*** Material supplied ***

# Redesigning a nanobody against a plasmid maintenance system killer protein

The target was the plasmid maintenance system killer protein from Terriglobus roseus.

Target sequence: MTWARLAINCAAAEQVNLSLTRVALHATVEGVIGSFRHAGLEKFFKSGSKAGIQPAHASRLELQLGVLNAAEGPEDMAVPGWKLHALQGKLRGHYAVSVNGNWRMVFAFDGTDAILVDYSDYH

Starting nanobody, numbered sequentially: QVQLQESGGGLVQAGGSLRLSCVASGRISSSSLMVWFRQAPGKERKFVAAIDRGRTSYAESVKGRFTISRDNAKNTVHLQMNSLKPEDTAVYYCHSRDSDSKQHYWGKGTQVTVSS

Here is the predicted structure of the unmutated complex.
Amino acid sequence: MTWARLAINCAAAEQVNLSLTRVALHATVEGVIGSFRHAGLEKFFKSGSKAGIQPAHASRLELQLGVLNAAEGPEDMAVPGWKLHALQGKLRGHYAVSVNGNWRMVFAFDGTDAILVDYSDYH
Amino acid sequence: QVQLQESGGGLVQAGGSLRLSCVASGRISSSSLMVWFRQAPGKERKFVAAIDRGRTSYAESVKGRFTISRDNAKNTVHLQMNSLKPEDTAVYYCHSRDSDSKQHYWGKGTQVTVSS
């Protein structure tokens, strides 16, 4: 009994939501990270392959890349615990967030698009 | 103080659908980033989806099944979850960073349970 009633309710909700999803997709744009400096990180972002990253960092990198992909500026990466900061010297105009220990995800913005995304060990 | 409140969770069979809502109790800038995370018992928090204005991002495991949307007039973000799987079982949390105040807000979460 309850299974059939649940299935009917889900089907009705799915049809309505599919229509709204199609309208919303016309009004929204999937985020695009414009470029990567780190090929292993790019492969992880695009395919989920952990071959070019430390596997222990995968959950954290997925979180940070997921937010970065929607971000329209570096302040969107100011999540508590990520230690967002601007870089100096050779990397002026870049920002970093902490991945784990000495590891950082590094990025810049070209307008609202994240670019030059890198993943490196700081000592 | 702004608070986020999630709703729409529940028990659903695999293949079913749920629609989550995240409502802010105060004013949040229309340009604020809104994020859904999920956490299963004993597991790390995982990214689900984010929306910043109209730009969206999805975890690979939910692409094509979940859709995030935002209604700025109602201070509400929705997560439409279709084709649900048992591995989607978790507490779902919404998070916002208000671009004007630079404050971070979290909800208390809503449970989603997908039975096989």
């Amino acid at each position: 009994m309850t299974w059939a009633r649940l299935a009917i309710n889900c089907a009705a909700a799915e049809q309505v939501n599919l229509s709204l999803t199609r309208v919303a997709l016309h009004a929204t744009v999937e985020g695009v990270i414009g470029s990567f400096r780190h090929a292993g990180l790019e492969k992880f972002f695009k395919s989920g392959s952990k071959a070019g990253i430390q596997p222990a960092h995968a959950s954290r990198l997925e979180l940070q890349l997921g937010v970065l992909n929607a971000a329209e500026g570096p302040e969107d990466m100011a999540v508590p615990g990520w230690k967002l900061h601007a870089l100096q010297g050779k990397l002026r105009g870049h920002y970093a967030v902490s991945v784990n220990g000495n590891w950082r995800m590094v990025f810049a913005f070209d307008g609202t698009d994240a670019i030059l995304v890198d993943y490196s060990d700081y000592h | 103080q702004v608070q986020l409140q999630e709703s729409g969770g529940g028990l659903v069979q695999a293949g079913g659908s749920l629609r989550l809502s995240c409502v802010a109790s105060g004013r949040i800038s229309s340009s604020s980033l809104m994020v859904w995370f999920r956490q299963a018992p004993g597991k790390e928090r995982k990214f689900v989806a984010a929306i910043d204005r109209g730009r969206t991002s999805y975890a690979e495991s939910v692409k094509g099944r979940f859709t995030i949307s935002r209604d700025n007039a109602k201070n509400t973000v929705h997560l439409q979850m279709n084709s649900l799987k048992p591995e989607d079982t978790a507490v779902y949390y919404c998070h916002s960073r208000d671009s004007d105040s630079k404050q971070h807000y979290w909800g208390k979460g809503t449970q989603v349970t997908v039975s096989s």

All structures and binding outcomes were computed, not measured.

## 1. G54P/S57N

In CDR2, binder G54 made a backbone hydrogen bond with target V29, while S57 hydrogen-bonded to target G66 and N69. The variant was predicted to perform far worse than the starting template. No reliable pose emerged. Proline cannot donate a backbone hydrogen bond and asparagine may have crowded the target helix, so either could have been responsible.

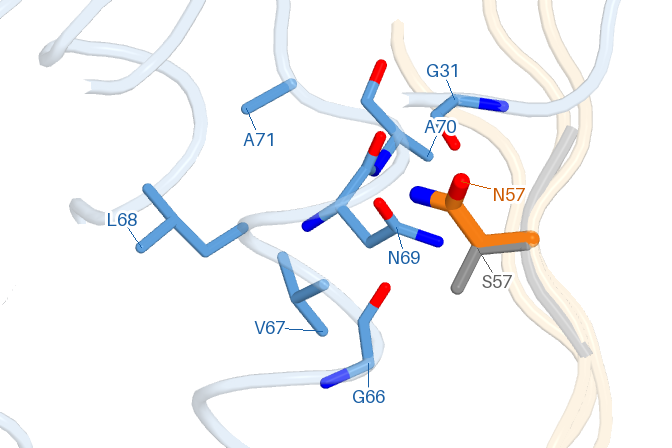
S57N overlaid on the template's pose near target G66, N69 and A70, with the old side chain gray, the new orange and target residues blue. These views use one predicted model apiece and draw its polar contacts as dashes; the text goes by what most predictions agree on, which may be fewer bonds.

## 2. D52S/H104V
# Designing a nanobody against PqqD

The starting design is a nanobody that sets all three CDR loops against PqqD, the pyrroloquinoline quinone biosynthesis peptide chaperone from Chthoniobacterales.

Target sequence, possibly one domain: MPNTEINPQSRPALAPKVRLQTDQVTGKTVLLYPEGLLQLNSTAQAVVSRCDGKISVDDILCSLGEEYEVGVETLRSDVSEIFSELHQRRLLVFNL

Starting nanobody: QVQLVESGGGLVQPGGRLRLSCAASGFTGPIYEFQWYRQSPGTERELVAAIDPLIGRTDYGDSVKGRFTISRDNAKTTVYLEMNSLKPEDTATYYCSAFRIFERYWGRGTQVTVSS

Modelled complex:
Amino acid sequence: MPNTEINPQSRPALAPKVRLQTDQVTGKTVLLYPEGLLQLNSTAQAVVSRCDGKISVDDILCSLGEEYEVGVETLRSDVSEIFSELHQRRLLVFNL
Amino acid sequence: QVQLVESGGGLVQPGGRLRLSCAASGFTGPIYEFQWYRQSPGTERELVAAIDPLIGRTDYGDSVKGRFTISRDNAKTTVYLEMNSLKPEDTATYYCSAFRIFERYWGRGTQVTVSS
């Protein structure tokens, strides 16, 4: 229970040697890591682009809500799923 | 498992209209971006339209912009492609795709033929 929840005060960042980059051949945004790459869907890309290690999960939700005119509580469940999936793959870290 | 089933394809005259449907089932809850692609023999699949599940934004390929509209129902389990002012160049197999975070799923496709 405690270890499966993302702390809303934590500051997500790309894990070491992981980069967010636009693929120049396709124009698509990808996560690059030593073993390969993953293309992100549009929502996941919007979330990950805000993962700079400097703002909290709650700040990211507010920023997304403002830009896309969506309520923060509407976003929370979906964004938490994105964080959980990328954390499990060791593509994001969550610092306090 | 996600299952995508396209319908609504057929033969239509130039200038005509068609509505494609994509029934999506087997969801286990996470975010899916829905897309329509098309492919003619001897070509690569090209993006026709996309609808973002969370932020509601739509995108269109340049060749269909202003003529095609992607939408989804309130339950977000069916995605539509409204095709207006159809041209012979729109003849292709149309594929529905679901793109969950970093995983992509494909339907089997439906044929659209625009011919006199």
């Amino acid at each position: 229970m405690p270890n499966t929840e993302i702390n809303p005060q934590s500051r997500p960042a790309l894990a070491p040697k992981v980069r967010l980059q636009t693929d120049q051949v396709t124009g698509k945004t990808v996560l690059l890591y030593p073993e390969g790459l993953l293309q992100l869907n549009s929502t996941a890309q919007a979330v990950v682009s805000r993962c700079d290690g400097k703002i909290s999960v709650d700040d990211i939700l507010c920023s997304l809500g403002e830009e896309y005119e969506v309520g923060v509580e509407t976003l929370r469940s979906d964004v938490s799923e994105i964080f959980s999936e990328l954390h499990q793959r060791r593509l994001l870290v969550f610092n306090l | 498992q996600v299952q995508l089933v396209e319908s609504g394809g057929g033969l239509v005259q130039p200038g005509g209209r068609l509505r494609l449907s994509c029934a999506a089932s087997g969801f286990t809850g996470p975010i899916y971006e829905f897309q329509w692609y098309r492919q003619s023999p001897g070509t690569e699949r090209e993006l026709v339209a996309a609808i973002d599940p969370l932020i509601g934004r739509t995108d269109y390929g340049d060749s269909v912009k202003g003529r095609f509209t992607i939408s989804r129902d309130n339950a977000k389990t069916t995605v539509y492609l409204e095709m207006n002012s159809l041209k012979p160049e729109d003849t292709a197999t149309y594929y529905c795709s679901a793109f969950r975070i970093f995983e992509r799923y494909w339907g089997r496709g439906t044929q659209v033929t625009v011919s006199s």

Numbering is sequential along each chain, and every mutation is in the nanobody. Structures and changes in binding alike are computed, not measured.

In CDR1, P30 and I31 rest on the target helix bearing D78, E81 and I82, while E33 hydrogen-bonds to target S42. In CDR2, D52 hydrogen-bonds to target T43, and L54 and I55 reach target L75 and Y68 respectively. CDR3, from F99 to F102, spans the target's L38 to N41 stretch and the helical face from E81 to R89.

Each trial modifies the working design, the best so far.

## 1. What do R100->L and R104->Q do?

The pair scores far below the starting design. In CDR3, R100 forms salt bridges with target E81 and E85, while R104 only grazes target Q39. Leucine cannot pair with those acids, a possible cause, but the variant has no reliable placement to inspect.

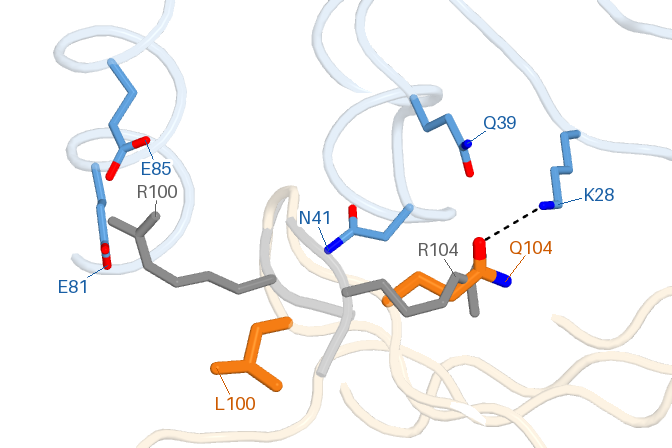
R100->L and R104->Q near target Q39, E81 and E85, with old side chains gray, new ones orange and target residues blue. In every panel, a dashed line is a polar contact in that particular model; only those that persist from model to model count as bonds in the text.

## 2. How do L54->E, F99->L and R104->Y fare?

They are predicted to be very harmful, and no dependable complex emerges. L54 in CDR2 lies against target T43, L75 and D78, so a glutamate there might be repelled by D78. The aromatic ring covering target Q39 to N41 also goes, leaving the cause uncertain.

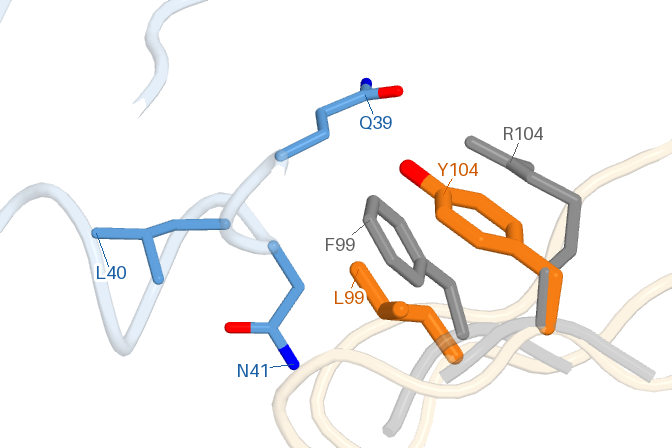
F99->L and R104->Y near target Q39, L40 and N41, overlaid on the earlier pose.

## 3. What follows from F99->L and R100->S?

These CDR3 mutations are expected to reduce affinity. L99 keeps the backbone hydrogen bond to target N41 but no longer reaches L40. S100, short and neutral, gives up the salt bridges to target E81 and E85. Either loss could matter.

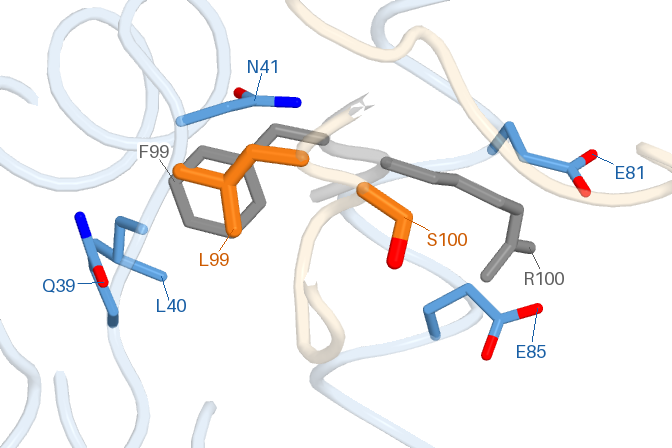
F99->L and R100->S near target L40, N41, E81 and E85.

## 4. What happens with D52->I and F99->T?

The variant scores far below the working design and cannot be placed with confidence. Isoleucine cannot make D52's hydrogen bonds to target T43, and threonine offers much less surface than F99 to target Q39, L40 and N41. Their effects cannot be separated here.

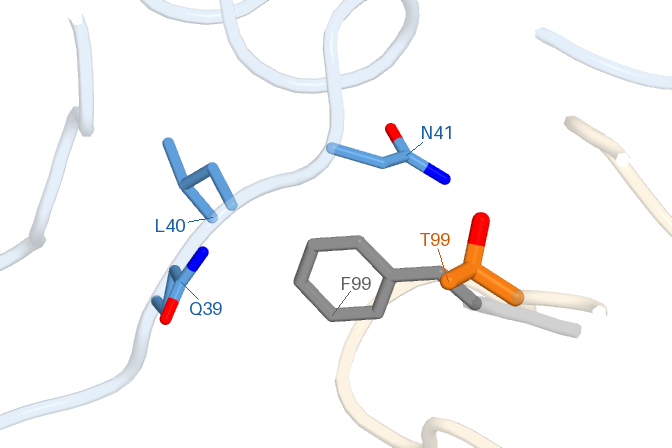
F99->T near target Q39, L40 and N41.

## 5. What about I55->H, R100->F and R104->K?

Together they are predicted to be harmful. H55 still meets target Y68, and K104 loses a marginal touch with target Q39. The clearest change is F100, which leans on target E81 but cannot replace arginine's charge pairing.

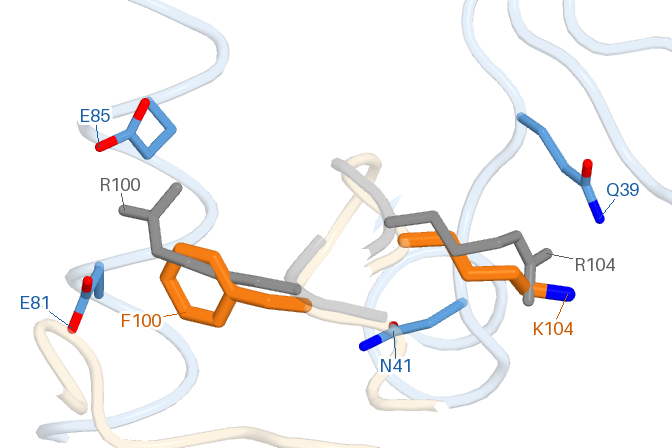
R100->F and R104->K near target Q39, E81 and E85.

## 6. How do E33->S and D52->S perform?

*** End of Material supplied ***

● **Problem requirements**:
Show each line in the data where the string "predicted" appears.

● **Written answer**:
Here is the predicted structure of the unmutated complex.
In CDR2, binder G54 made a backbone hydrogen bond with target V29, while S57 hydrogen-bonded to target G66 and N69. The variant was predicted to perform far worse than the starting template. No reliable pose emerged. Proline cannot donate a backbone hydrogen bond and asparagine may have crowded the target helix, so either could have been responsible.
S57N overlaid on the template's pose near target G66, N69 and A70, with the old side chain gray, the new orange and target residues blue. These views use one predicted model apiece and draw its polar contacts as dashes; the text goes by what most predictions agree on, which may be fewer bonds.
They are predicted to be very harmful, and no dependable complex emerges. L54 in CDR2 lies against target T43, L75 and D78, so a glutamate there might be repelled by D78. The aromatic ring covering target Q39 to N41 also goes, leaving the cause uncertain.
Together they are predicted to be harmful. H55 still meets target Y68, and K104 loses a marginal touch with target Q39. The clearest change is F100, which leans on target E81 but cannot replace arginine's charge pairing.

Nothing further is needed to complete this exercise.